Records contained in a dataset
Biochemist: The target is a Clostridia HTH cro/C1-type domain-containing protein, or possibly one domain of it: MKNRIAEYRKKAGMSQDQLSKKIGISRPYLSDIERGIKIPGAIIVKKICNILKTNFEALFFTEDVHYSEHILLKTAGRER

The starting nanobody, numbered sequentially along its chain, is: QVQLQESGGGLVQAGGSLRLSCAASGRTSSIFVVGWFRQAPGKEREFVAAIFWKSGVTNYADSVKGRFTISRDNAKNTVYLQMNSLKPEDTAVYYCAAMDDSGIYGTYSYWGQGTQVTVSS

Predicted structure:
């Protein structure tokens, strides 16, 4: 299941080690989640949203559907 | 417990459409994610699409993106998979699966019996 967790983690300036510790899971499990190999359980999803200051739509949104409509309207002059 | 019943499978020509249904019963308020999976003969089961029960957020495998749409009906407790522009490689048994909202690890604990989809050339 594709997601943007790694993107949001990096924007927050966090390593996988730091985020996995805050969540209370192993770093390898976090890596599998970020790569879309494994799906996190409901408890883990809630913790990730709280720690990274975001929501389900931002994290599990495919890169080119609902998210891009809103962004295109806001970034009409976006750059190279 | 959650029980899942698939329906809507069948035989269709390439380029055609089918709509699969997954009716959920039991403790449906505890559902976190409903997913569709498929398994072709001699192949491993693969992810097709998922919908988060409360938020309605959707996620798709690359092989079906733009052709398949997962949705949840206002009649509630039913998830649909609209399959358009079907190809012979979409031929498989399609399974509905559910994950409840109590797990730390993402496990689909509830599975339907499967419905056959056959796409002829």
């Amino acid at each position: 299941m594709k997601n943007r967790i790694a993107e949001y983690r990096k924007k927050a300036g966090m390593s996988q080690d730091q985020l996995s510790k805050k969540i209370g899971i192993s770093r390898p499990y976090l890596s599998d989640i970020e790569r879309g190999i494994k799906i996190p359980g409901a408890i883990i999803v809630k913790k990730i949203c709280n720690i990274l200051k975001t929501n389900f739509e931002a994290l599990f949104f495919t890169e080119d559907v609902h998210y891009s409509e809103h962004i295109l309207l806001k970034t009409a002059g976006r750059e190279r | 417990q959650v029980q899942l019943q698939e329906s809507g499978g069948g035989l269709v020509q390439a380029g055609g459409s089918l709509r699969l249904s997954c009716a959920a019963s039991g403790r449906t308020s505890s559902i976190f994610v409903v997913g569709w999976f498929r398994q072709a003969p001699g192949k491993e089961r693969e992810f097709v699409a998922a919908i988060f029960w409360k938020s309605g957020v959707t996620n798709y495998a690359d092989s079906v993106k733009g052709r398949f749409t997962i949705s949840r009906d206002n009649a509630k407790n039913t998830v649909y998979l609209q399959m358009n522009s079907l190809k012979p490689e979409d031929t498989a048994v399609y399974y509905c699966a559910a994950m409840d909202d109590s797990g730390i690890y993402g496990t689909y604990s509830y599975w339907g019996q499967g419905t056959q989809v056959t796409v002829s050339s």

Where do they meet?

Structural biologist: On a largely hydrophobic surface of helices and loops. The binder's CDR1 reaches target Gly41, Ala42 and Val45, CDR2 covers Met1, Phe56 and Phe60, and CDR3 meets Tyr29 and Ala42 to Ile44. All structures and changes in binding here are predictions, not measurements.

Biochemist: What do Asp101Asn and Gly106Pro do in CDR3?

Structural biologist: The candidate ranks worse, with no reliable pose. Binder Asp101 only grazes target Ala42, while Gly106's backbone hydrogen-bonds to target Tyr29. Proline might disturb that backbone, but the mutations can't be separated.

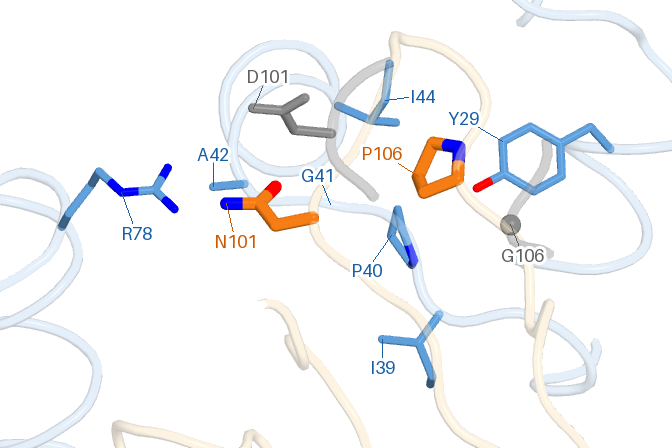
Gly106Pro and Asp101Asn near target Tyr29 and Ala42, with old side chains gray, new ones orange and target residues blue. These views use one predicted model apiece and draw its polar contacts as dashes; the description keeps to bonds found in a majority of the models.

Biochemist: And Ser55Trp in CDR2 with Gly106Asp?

## [What this task involves]
Without the pictures, repeat exactly the lines running from the line containing "Structural biologist: On" through the end of the data, both ends included.

## [Reply to the task]
Structural biologist: On a largely hydrophobic surface of helices and loops. The binder's CDR1 reaches target Gly41, Ala42 and Val45, CDR2 covers Met1, Phe56 and Phe60, and CDR3 meets Tyr29 and Ala42 to Ile44. All structures and changes in binding here are predictions, not measurements.

Biochemist: What do Asp101Asn and Gly106Pro do in CDR3?

Structural biologist: The candidate ranks worse, with no reliable pose. Binder Asp101 only grazes target Ala42, while Gly106's backbone hydrogen-bonds to target Tyr29. Proline might disturb that backbone, but the mutations can't be separated.

Gly106Pro and Asp101Asn near target Tyr29 and Ala42, with old side chains gray, new ones orange and target residues blue. These views use one predicted model apiece and draw its polar contacts as dashes; the description keeps to bonds found in a majority of the models.

Biochemist: And Ser55Trp in CDR2 with Gly106Asp?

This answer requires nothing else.